=== What the task asks ===
The word "packing" marks the lines to find; copy every such line from the data below.
== Recorded data
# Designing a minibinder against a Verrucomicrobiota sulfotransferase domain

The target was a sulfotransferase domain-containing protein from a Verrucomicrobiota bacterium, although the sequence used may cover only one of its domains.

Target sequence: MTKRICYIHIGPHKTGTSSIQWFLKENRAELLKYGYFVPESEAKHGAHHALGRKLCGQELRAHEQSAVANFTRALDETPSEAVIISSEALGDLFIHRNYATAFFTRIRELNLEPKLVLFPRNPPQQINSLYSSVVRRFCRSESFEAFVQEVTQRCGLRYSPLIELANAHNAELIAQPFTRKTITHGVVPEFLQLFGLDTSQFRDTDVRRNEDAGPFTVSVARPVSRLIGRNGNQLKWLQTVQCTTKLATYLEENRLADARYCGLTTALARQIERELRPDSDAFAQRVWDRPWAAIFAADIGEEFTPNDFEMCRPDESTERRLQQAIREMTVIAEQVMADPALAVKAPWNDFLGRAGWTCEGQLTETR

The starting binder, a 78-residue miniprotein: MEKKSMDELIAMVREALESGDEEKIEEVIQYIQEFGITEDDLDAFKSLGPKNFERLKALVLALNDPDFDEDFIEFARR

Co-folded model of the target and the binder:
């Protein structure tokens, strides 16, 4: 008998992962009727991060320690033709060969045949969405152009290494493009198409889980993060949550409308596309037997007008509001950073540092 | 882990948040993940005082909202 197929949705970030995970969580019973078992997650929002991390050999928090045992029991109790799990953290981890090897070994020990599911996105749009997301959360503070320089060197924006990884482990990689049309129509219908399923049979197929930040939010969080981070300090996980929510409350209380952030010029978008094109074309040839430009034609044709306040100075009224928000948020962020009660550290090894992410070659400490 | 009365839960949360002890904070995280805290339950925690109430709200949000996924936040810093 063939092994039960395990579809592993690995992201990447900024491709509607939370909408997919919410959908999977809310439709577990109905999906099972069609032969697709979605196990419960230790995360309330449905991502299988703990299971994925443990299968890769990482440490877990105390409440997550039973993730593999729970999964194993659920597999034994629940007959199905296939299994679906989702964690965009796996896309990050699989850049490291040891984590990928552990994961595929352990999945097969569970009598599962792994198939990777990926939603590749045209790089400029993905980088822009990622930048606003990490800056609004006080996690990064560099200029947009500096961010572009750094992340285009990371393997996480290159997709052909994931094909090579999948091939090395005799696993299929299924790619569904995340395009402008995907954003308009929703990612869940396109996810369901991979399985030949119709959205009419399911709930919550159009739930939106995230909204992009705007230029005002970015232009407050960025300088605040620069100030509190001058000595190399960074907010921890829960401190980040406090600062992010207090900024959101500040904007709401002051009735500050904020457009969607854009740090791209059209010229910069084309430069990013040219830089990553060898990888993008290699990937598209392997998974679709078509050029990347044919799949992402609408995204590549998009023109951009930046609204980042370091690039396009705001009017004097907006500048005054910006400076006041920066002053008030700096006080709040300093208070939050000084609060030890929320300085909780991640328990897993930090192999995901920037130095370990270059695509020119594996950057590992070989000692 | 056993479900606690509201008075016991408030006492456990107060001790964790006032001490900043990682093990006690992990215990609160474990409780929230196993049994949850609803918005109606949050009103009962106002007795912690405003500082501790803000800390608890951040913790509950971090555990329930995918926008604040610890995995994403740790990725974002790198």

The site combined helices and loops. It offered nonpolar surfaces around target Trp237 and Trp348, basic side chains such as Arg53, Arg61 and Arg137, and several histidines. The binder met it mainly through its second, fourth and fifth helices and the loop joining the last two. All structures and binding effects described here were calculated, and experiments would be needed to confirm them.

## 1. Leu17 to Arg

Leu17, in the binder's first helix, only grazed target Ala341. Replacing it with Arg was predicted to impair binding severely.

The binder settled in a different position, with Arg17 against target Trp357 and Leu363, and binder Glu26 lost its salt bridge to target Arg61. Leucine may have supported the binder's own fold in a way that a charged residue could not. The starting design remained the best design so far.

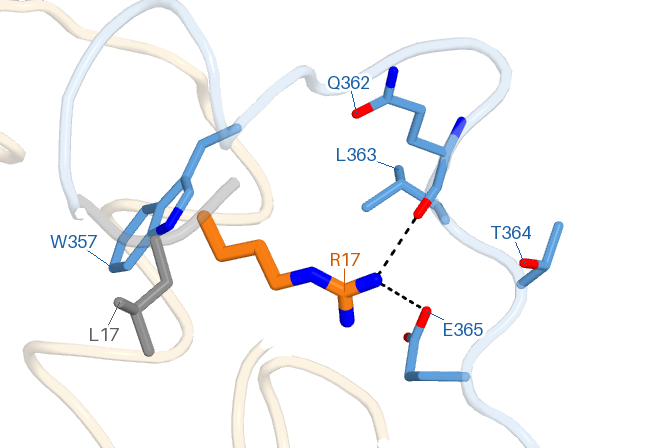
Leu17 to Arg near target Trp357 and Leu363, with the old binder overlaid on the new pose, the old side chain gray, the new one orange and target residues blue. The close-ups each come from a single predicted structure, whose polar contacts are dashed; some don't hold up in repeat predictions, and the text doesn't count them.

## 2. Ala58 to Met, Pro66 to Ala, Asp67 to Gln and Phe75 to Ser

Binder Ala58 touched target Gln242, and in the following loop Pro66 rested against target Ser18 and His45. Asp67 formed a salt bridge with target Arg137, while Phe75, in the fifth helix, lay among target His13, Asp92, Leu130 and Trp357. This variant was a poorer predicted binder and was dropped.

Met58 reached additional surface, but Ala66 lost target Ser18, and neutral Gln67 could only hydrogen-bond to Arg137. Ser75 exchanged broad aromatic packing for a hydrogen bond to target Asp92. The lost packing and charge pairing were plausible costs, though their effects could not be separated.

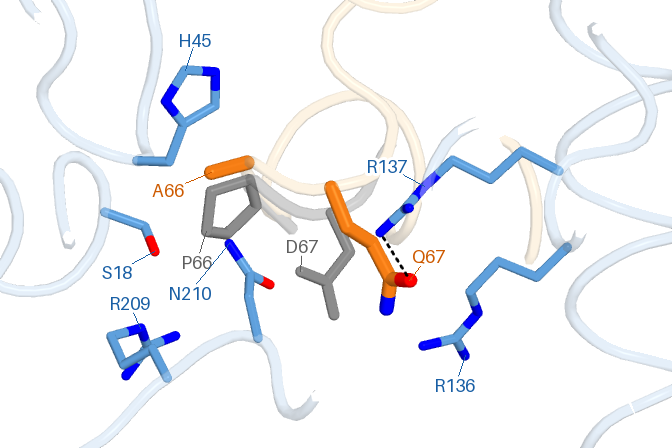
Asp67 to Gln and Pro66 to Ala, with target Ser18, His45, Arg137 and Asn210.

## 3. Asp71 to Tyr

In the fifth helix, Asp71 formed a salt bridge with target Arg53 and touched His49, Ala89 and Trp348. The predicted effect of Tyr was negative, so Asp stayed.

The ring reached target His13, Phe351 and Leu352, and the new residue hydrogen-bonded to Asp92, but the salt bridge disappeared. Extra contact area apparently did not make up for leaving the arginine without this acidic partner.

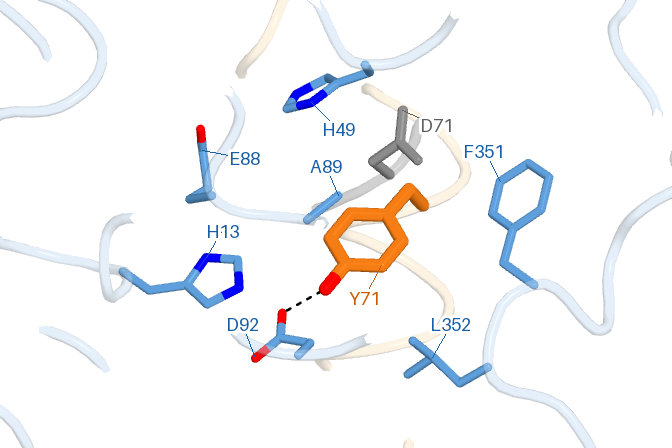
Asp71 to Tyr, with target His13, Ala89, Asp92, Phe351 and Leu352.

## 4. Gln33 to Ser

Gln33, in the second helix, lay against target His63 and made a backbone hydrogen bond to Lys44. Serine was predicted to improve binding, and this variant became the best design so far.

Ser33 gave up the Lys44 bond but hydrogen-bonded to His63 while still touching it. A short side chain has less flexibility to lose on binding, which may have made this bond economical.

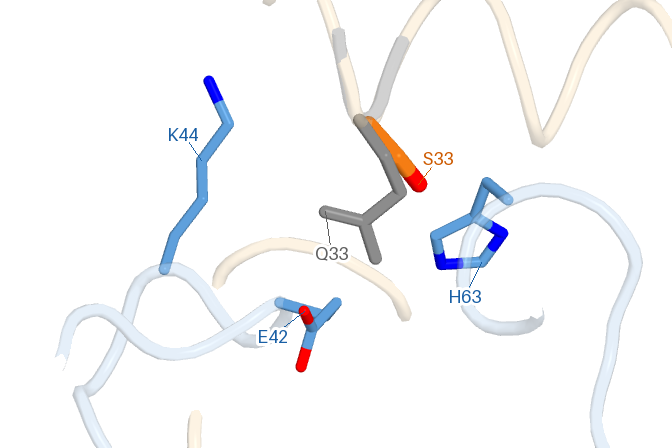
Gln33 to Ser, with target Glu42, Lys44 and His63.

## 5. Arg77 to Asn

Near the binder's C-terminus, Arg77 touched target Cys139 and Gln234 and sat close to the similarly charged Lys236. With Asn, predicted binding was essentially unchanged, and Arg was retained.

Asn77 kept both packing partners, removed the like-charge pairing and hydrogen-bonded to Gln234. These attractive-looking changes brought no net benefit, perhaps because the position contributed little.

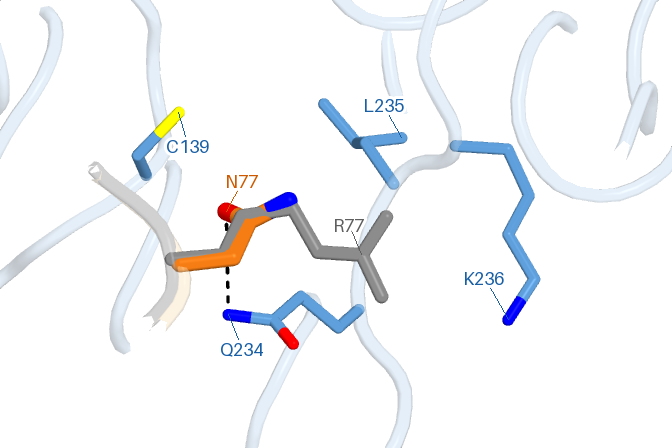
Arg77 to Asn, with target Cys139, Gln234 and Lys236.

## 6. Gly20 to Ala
====
=== Response area ===
Met58 reached additional surface, but Ala66 lost target Ser18, and neutral Gln67 could only hydrogen-bond to Arg137. Ser75 exchanged broad aromatic packing for a hydrogen bond to target Asp92. The lost packing and charge pairing were plausible costs, though their effects could not be separated.
Asn77 kept both packing partners, removed the like-charge pairing and hydrogen-bonded to Gln234. These attractive-looking changes brought no net benefit, perhaps because the position contributed little.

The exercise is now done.